▶ Brief: Copy exactly the lines of the records below, and only those lines, beginning with the line that contains "Which way does" and ending with the line that contains "Prediction: Upward, and".

▶ Records for the task:
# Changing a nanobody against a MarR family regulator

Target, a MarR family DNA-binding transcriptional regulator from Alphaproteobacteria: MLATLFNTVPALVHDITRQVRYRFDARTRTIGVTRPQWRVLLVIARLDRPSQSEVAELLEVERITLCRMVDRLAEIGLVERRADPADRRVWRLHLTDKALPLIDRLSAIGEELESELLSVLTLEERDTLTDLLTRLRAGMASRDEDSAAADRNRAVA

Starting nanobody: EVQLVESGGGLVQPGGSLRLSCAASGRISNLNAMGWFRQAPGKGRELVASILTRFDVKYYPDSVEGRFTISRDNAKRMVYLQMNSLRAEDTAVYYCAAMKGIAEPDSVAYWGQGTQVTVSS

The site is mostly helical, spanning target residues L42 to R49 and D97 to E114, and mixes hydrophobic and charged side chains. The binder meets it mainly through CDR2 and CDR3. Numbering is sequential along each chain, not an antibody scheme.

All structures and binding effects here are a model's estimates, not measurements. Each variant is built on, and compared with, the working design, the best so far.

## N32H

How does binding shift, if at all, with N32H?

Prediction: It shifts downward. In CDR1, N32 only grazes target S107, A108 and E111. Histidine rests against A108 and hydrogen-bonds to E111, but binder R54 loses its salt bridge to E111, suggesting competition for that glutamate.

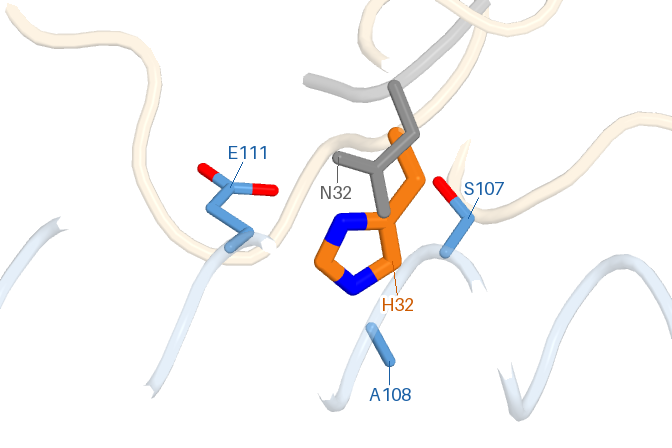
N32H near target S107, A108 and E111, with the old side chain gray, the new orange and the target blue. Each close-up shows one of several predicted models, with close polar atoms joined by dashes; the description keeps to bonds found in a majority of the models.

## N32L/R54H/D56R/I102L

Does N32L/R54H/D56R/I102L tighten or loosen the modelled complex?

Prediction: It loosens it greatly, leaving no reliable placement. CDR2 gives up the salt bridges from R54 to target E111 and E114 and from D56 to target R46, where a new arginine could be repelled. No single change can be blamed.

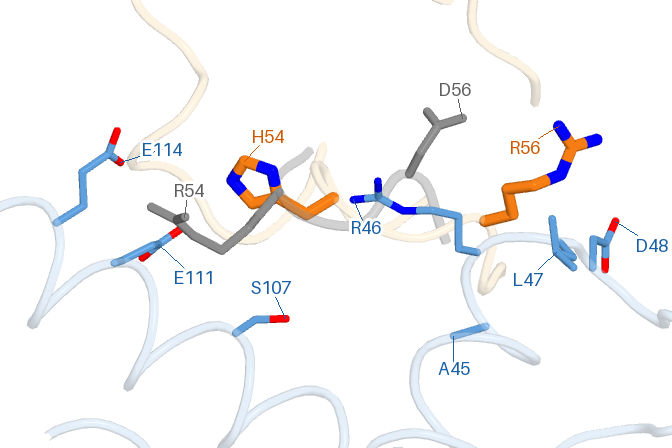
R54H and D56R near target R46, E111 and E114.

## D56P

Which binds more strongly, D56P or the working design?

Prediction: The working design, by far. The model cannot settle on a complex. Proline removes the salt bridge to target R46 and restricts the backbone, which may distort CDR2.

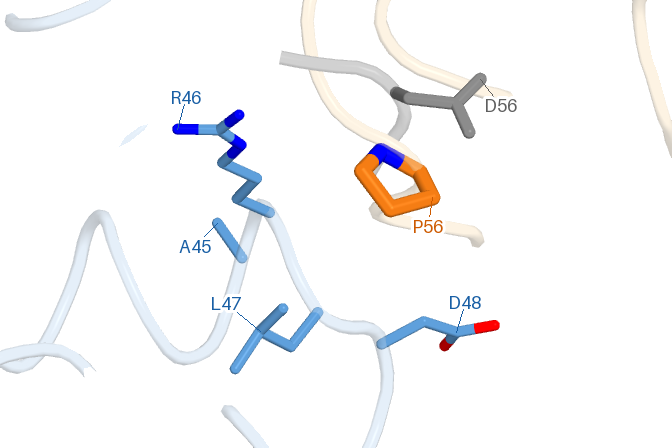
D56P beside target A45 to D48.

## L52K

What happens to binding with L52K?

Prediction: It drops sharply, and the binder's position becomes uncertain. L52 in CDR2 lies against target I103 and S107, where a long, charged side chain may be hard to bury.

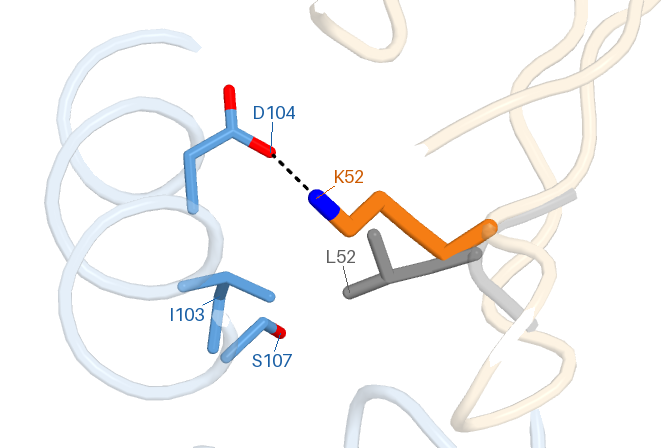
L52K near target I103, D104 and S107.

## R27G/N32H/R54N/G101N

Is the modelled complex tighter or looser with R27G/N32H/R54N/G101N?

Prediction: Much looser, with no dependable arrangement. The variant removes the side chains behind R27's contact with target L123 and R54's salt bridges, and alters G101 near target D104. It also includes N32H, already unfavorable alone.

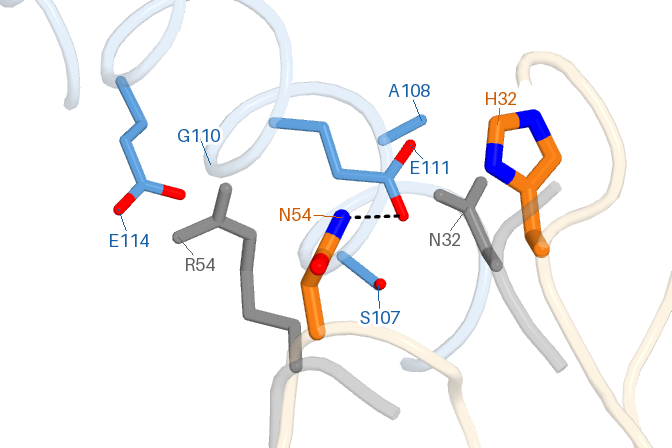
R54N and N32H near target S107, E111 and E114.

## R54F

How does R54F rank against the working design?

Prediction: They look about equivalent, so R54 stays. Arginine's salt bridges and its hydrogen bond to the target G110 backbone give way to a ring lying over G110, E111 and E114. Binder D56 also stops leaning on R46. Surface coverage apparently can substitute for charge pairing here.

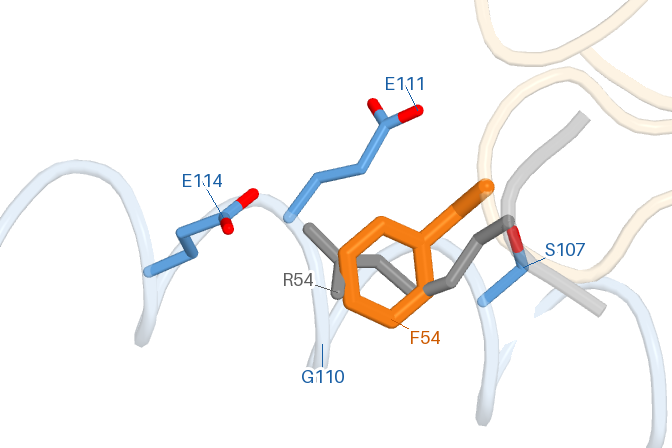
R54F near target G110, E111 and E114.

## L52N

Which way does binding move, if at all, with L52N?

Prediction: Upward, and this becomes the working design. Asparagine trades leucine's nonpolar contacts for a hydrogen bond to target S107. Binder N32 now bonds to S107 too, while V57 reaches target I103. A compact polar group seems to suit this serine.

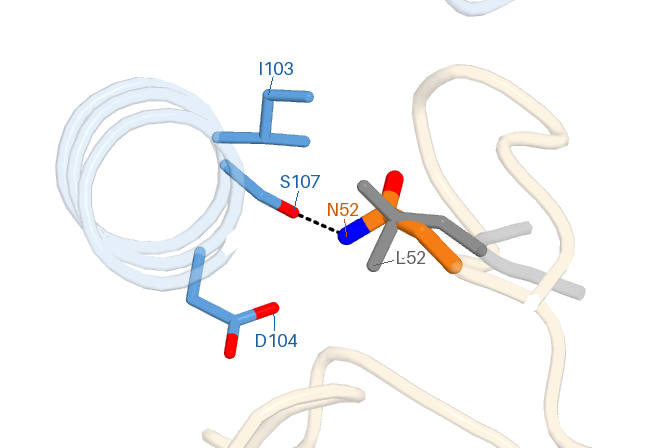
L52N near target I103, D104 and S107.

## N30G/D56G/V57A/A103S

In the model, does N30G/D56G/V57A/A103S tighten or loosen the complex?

▶ Answer box:
Which way does binding move, if at all, with L52N?

Prediction: Upward, and this becomes the working design. Asparagine trades leucine's nonpolar contacts for a hydrogen bond to target S107. Binder N32 now bonds to S107 too, while V57 reaches target I103. A compact polar group seems to suit this serine.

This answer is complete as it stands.